There are many, many ways you could do this. Here are a few.
#1
array = [3,1,4,5,4,3]
a = array.uniq #=> [3, 1, 4, 5]
.map {|e| [e, array.count(e)]}
#=> [[3, 2], [1, 1], [4, 2], [5, 1]]
.sort_by {|_,cnt| -cnt} #=> [[3, 2], [4, 2], [1, 1], [5, 1]]
a.take_while {|_,cnt| cnt == a.first.last}
#=> [[3, 2], [4, 2]]
.map(&:first) #=> [3, 4]
#2
array.sort #=> [1, 3, 3, 4, 4, 5]
.chunk {|e| e}
#<Enumerator: #<Enumerator::Generator:0x000001021820b0>:each>
.map { |e,a| [e, a.size] } #=> [[1, 1], [3, 2], [4, 2], [5, 1]]

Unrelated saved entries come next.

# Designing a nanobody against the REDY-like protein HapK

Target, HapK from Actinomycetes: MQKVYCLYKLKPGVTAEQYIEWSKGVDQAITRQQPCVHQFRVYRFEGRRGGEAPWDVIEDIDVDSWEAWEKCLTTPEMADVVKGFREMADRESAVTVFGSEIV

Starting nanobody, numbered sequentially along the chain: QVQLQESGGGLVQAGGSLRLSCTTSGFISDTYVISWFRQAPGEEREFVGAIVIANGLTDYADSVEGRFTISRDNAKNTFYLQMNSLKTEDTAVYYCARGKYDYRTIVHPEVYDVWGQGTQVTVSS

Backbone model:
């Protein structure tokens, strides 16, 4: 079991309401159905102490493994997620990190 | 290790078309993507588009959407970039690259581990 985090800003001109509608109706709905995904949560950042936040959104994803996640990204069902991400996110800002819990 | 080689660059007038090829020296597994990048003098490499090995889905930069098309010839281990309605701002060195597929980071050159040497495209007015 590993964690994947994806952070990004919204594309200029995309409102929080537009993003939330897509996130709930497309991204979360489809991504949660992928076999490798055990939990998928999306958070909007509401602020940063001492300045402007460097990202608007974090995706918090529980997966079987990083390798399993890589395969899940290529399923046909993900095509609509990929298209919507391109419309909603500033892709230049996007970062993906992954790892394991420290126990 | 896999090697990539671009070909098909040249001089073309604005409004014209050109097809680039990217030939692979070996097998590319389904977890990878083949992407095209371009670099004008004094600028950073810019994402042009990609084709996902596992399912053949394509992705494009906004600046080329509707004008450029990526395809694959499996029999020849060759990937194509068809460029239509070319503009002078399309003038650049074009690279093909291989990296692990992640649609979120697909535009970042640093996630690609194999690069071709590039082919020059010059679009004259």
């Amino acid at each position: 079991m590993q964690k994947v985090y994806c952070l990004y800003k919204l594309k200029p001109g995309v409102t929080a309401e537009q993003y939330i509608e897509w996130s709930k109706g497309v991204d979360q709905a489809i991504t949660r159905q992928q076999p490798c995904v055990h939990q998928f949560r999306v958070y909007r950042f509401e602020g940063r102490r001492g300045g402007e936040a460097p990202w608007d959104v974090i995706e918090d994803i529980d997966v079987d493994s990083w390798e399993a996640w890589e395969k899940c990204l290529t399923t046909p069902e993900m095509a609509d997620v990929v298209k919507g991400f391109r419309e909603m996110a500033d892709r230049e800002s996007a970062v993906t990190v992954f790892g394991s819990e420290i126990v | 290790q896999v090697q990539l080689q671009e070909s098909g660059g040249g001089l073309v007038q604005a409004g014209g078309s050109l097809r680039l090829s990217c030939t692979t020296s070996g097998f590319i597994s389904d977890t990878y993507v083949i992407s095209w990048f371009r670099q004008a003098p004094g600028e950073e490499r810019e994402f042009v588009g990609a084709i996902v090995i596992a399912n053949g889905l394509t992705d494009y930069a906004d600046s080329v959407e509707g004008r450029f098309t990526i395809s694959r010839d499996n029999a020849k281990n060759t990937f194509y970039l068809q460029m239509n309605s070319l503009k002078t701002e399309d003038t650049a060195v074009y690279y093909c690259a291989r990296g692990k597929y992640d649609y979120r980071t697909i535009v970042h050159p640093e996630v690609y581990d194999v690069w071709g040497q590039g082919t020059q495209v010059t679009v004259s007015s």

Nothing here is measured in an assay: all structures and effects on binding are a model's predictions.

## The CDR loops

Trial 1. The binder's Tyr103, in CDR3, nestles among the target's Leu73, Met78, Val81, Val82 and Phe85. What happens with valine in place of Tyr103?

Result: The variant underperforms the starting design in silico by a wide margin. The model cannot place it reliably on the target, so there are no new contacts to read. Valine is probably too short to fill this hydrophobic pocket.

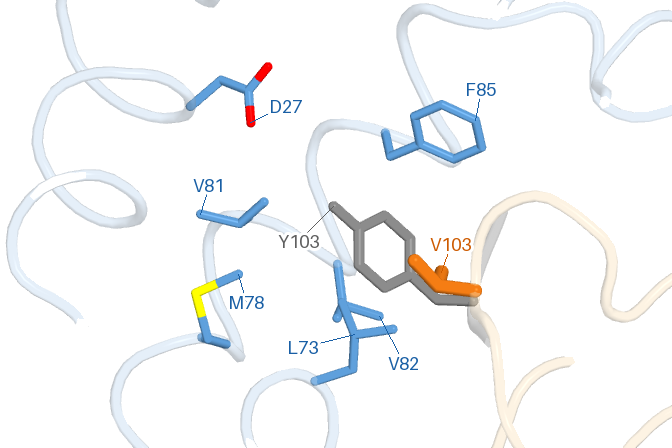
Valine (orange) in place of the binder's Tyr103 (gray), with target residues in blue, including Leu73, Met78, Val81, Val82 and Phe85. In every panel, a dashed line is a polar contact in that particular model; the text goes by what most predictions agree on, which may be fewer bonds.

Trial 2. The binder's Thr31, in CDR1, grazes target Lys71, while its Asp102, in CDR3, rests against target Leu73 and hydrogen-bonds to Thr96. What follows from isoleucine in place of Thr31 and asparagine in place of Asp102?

.sort_by { |_,cnt| -cnt } #=> [[4, 2], [3, 2], [1, 1], [5, 1]]
.chunk(&:last)
#<Enumerator: #<Enumerator::Generator:0x00000103037e70>:each>
.first #=> [2, [[4, 2], [3, 2]]]
.last #=> [[4, 2], [3, 2]]
.map(&:first) #=> [4, 3]
#3
h = array.each_with_object({}) { |e,h|
(h[e] || 0) += 1 } #=> {3=>2, 1=>1, 4=>2, 5=>1}
max_cnt = h.values.max #=> 2
h.select { |_,cnt| cnt == max_cnt }.keys
#=> [3, 4]
#4
a = array.group_by { |e| e } #=> {3=>[3, 3], 1=>[1], 4=>[4, 4], 5=>[5]}
.map {|e,ees| [e,ees.size]}
#=> [[3, 2], [1, 1], [4, 2], [5, 1]]
max = a.max_by(&:last) #=> [3, 2]
.last #=> 2
a.select {|_,cnt| cnt == max}.map(&:first)
#=> [3, 4]
In your approach, you have first initialized a hash containing keys taken from the unique values of the array, with the associated values all set to zero. For example, the array [1,2,2,3] would create the hash {1: 0, 2: 0, 3: 0}.

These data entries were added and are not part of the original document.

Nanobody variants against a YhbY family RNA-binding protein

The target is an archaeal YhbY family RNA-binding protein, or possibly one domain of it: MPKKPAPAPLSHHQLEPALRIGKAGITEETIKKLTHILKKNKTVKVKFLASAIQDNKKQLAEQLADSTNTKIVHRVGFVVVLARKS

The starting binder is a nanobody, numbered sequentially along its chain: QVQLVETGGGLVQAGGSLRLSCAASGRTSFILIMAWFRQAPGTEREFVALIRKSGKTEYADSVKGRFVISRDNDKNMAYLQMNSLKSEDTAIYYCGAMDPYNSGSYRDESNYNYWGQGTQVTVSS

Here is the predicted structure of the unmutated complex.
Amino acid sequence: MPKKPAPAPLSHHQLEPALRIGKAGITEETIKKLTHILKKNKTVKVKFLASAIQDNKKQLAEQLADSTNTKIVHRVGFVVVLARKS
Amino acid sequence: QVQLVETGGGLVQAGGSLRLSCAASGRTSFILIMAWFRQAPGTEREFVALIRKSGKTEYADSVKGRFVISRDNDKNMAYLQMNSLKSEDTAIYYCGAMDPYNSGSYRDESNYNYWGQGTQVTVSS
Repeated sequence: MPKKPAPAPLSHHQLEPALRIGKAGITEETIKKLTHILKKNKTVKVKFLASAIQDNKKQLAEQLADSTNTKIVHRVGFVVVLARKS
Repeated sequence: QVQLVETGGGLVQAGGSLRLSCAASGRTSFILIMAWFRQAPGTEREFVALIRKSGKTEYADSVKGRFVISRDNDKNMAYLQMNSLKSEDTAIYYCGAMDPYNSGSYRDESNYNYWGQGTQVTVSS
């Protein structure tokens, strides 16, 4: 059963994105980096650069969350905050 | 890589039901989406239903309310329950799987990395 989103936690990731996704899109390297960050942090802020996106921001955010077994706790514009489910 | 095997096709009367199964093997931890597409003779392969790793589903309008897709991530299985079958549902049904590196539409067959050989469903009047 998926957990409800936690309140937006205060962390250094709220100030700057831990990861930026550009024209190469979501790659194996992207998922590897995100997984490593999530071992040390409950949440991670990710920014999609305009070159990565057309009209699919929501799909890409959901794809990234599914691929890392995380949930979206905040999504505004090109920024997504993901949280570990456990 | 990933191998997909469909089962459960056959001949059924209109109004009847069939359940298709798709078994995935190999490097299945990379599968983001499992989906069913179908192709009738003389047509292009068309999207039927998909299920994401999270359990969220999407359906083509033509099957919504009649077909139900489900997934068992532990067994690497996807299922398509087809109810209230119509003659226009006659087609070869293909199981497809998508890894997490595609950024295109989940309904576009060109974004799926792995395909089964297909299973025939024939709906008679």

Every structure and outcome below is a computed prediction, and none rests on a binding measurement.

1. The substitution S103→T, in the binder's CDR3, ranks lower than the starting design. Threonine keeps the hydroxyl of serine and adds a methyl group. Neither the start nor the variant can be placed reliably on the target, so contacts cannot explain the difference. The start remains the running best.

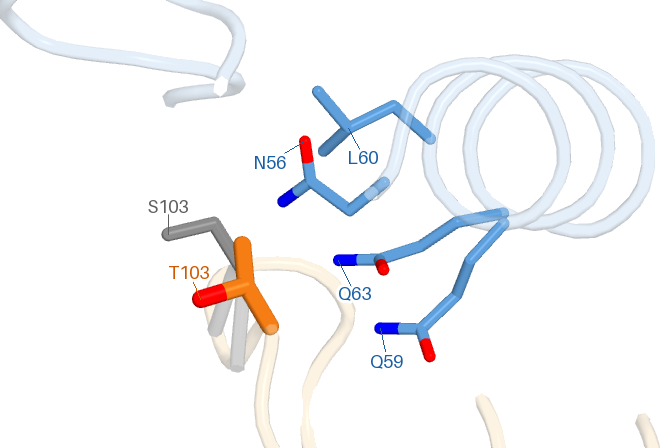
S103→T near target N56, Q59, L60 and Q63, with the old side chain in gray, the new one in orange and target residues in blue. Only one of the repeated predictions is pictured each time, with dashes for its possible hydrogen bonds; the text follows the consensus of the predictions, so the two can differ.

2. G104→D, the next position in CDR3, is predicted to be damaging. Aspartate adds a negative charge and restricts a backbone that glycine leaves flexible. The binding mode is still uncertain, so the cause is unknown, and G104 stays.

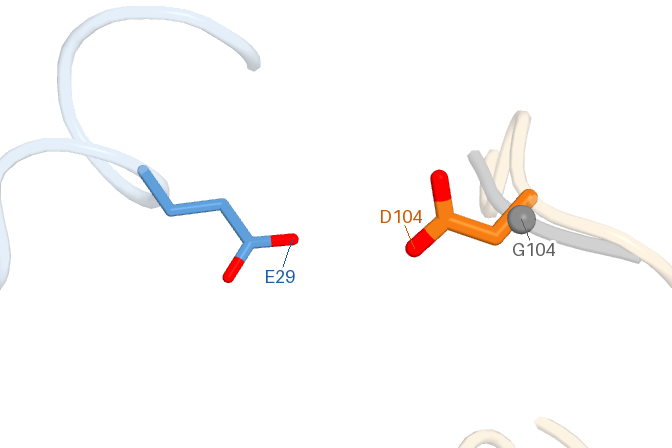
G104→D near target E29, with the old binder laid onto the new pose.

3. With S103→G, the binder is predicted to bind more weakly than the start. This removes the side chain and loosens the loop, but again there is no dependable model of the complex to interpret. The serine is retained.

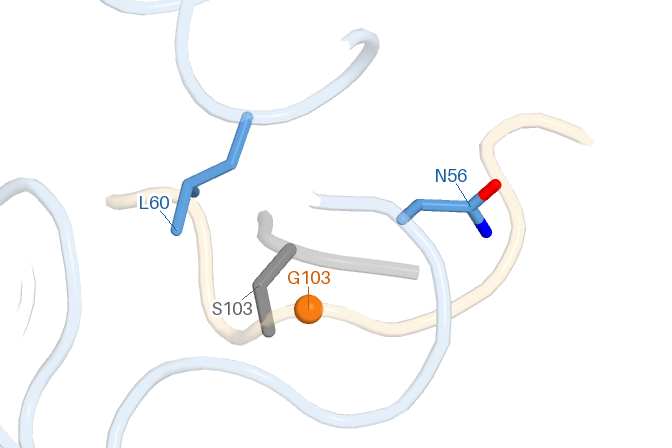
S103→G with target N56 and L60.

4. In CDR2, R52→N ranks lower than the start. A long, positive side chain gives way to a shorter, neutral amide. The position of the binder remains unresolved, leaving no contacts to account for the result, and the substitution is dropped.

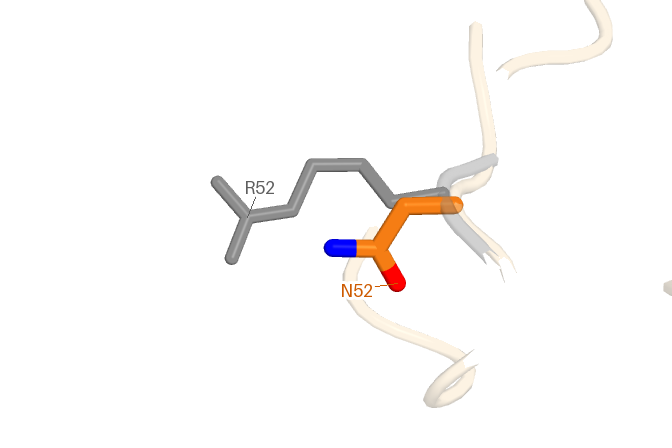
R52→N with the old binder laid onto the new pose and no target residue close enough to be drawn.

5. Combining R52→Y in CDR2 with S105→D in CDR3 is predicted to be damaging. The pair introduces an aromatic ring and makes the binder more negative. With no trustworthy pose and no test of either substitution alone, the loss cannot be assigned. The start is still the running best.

After this, you plan to count the instances of each of the values in the array by incrementing the value for the associated key in the hash by one for each instance. So, after finding the number 1 in the array, the hash would look like so: {1: 1, 2: 0, 3: 0}. You clearly need to do this for each value in the array, so given your approach and current level of understanding, I would suggest looping through the array again:
array.each do |x|
myhash[x] += 1
end
As you can see, we don't need to check that myhash[k] == array[x] since we have already created a key:value pair for each number in the array.
However, while this approach will work, it's not very efficient: we're having to loop through the array twice. The first time to initialize all the key:value pairs to some default (zero, in this case), and the second to count the frequencies of each number.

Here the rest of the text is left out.